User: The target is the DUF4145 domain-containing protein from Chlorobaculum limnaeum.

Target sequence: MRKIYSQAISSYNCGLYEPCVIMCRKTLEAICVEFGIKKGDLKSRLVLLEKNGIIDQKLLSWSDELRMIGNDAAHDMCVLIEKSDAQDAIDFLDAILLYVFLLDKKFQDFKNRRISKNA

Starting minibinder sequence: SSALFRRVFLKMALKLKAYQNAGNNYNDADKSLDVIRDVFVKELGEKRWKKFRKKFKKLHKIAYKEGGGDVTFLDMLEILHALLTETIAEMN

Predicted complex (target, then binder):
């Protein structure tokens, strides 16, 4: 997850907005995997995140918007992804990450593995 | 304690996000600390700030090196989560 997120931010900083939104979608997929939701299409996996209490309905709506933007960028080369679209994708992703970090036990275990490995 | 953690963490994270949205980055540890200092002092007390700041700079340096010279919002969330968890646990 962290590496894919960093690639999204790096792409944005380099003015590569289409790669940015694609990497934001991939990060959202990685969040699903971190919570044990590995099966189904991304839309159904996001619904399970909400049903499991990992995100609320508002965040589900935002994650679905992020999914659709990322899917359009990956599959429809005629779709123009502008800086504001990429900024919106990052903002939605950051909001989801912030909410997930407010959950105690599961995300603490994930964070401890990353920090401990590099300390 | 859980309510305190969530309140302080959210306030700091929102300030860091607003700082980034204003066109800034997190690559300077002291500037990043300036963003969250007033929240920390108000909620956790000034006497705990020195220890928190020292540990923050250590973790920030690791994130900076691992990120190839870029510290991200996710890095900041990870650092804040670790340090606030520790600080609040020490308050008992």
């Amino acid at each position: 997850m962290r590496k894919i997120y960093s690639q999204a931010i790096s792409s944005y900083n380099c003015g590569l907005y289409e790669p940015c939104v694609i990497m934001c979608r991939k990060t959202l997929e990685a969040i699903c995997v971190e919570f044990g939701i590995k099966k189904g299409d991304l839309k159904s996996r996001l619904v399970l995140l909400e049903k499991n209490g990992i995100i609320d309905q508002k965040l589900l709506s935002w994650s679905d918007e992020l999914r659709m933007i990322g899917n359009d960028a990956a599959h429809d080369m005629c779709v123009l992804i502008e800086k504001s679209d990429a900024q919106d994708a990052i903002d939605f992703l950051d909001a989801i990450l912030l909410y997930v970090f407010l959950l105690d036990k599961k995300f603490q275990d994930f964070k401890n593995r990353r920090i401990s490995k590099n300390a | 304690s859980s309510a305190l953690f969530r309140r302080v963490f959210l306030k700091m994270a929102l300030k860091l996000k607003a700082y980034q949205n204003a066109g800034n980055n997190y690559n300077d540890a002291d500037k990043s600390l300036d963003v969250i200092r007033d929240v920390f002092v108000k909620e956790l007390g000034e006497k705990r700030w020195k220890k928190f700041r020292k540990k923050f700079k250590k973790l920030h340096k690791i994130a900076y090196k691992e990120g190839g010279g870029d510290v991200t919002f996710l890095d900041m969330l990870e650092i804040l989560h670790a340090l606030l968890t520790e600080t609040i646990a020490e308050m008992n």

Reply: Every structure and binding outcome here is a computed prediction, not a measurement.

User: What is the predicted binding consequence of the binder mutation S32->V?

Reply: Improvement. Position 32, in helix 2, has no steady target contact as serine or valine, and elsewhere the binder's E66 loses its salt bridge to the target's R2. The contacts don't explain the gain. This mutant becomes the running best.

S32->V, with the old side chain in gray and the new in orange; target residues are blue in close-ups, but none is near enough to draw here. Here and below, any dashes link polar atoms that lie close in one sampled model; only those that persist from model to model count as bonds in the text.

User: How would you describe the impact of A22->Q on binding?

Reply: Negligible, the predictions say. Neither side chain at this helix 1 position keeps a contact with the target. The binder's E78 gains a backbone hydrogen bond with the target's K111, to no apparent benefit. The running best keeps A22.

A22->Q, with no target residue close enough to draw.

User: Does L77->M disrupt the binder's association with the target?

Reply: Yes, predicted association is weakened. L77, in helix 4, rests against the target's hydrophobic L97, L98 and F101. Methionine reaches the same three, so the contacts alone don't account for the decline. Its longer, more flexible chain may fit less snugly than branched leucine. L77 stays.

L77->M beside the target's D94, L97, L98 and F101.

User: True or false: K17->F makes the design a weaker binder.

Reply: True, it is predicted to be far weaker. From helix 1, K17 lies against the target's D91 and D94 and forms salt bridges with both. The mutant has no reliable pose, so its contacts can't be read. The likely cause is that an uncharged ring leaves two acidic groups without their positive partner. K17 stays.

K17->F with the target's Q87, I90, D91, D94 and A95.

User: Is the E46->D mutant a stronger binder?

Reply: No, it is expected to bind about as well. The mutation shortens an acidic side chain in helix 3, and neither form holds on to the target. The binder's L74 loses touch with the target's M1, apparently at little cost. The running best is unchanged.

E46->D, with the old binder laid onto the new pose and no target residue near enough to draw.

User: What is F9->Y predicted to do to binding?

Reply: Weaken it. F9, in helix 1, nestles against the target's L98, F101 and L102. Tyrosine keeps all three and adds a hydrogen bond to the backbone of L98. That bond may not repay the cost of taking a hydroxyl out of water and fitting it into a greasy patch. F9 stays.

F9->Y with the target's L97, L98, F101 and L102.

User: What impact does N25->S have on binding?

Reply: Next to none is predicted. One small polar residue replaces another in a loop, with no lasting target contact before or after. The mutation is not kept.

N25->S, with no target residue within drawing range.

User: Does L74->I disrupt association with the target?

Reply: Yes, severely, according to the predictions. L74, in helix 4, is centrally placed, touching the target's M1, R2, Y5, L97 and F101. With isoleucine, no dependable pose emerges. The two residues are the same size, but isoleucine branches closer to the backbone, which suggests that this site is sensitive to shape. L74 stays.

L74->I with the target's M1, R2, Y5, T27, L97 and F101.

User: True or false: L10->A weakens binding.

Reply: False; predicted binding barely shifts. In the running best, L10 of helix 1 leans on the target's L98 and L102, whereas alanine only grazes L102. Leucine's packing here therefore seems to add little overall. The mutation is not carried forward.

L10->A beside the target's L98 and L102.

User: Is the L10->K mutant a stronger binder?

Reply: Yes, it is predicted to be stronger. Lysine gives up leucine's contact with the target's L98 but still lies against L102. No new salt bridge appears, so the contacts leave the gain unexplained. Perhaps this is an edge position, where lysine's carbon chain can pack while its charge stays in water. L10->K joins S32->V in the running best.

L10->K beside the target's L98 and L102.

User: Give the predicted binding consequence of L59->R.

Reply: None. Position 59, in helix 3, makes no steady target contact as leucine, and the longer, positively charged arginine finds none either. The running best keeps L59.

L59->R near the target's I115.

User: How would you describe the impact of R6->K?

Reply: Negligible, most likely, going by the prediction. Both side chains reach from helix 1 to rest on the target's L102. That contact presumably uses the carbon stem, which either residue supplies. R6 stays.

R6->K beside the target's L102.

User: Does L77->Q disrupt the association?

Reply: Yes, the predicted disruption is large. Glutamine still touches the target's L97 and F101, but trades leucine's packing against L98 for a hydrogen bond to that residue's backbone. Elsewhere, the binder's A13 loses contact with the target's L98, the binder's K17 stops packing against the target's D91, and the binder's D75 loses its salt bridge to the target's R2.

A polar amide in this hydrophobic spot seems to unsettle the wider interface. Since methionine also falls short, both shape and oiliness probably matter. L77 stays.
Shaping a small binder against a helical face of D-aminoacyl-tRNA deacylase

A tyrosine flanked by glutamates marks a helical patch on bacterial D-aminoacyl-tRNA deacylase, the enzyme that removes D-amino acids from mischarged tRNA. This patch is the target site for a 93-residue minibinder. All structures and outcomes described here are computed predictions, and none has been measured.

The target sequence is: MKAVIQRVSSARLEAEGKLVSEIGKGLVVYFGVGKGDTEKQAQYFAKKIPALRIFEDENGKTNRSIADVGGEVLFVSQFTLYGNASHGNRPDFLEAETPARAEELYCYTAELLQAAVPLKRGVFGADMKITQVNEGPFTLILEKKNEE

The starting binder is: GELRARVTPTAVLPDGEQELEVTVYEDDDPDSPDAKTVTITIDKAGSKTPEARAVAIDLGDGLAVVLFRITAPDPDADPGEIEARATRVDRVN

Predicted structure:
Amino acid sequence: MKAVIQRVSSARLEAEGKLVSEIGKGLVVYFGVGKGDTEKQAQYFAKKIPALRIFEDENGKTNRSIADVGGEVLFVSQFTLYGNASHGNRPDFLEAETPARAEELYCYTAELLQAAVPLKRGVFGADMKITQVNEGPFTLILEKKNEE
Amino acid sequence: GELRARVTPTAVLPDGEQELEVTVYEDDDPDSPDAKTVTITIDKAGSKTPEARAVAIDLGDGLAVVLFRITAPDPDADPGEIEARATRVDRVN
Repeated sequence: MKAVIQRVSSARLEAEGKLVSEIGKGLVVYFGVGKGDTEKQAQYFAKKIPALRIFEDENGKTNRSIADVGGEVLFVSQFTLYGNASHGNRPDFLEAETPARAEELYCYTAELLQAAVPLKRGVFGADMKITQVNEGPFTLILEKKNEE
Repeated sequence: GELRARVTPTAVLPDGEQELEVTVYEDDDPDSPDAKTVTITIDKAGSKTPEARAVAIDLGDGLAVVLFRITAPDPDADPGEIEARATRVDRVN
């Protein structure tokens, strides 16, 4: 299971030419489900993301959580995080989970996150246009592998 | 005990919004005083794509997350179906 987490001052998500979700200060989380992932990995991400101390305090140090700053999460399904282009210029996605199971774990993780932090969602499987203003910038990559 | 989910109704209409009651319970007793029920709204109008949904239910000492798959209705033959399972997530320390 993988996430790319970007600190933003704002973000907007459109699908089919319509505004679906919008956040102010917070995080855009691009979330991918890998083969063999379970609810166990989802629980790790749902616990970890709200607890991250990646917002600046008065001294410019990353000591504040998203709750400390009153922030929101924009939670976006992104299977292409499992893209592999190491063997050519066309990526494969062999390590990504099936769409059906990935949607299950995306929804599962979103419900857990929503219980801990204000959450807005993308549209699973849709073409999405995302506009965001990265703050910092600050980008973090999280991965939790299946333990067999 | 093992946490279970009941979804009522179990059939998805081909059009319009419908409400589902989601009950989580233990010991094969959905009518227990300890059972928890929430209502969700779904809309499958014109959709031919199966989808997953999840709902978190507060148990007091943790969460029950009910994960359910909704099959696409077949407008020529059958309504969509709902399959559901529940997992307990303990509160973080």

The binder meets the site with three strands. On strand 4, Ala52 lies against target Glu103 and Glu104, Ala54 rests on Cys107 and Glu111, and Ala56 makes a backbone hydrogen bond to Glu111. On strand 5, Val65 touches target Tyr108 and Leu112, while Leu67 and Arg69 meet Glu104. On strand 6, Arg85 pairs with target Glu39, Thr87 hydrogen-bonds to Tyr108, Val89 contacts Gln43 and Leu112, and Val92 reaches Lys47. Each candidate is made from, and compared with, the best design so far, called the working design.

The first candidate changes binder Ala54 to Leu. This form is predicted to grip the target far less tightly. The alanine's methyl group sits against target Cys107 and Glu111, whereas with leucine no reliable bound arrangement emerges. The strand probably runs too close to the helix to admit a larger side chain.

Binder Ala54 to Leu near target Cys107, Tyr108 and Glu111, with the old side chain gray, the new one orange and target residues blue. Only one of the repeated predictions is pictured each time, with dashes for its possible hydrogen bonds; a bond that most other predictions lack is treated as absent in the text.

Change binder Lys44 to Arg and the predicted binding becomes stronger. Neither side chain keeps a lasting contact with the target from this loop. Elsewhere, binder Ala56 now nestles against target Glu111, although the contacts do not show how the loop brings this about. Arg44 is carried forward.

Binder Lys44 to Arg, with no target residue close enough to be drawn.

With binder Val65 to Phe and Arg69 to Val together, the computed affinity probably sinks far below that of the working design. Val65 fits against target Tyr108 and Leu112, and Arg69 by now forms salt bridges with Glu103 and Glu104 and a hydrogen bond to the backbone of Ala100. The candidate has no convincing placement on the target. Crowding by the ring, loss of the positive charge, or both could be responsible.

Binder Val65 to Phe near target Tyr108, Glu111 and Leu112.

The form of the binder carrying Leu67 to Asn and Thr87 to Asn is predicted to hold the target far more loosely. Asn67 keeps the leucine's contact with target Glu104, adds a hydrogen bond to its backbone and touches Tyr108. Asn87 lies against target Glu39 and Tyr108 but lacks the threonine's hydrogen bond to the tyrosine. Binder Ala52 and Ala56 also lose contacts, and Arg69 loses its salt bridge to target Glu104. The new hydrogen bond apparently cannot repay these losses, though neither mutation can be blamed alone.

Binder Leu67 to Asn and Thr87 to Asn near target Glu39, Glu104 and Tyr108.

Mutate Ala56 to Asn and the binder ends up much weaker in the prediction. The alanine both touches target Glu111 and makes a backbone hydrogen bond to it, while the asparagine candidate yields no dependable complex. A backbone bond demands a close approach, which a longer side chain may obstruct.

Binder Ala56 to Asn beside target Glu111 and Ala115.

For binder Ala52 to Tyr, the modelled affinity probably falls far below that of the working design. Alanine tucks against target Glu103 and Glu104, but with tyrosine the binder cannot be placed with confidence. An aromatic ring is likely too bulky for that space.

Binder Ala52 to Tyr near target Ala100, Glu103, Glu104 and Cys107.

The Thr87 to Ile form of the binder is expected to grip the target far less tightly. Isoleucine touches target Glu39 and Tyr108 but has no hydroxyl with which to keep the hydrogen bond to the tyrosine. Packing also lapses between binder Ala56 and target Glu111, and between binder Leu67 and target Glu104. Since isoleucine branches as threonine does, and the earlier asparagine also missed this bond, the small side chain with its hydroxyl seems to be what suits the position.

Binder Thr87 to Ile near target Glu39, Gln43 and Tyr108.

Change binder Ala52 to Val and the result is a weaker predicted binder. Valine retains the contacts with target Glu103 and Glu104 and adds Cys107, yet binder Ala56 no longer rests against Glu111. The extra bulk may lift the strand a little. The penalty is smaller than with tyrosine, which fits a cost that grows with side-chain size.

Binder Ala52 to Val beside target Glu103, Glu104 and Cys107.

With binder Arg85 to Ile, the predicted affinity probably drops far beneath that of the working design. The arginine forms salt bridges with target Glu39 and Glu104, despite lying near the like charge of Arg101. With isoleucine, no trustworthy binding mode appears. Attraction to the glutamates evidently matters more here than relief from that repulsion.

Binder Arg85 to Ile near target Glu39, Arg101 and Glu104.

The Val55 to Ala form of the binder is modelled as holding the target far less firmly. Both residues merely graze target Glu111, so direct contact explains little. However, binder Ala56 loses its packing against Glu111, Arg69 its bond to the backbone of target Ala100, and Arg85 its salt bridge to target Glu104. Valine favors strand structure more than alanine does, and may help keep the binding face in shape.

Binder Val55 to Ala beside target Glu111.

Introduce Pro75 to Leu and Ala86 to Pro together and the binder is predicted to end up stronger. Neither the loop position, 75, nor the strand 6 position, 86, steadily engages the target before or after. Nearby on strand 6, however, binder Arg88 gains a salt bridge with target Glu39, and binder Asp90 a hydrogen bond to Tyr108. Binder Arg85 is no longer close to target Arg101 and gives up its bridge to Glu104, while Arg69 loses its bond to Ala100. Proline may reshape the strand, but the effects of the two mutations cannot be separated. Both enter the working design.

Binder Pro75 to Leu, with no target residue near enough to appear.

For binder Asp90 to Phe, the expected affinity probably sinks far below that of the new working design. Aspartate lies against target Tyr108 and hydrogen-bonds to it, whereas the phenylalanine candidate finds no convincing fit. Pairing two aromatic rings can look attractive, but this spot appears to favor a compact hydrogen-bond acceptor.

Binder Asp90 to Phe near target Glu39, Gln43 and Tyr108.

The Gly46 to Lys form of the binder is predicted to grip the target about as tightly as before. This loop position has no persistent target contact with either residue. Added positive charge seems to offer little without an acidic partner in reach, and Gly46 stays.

_ _ _ _

> What is needed
Output the material above exactly, but only from the line that carries "User: Does L77->M" through the line that carries "User: What is F9->Y".

> Result
User: Does L77->M disrupt the binder's association with the target?

Reply: Yes, predicted association is weakened. L77, in helix 4, rests against the target's hydrophobic L97, L98 and F101. Methionine reaches the same three, so the contacts alone don't account for the decline. Its longer, more flexible chain may fit less snugly than branched leucine. L77 stays.

L77->M beside the target's D94, L97, L98 and F101.

User: True or false: K17->F makes the design a weaker binder.

Reply: True, it is predicted to be far weaker. From helix 1, K17 lies against the target's D91 and D94 and forms salt bridges with both. The mutant has no reliable pose, so its contacts can't be read. The likely cause is that an uncharged ring leaves two acidic groups without their positive partner. K17 stays.

K17->F with the target's Q87, I90, D91, D94 and A95.

User: Is the E46->D mutant a stronger binder?

Reply: No, it is expected to bind about as well. The mutation shortens an acidic side chain in helix 3, and neither form holds on to the target. The binder's L74 loses touch with the target's M1, apparently at little cost. The running best is unchanged.

E46->D, with the old binder laid onto the new pose and no target residue near enough to draw.

User: What is F9->Y predicted to do to binding?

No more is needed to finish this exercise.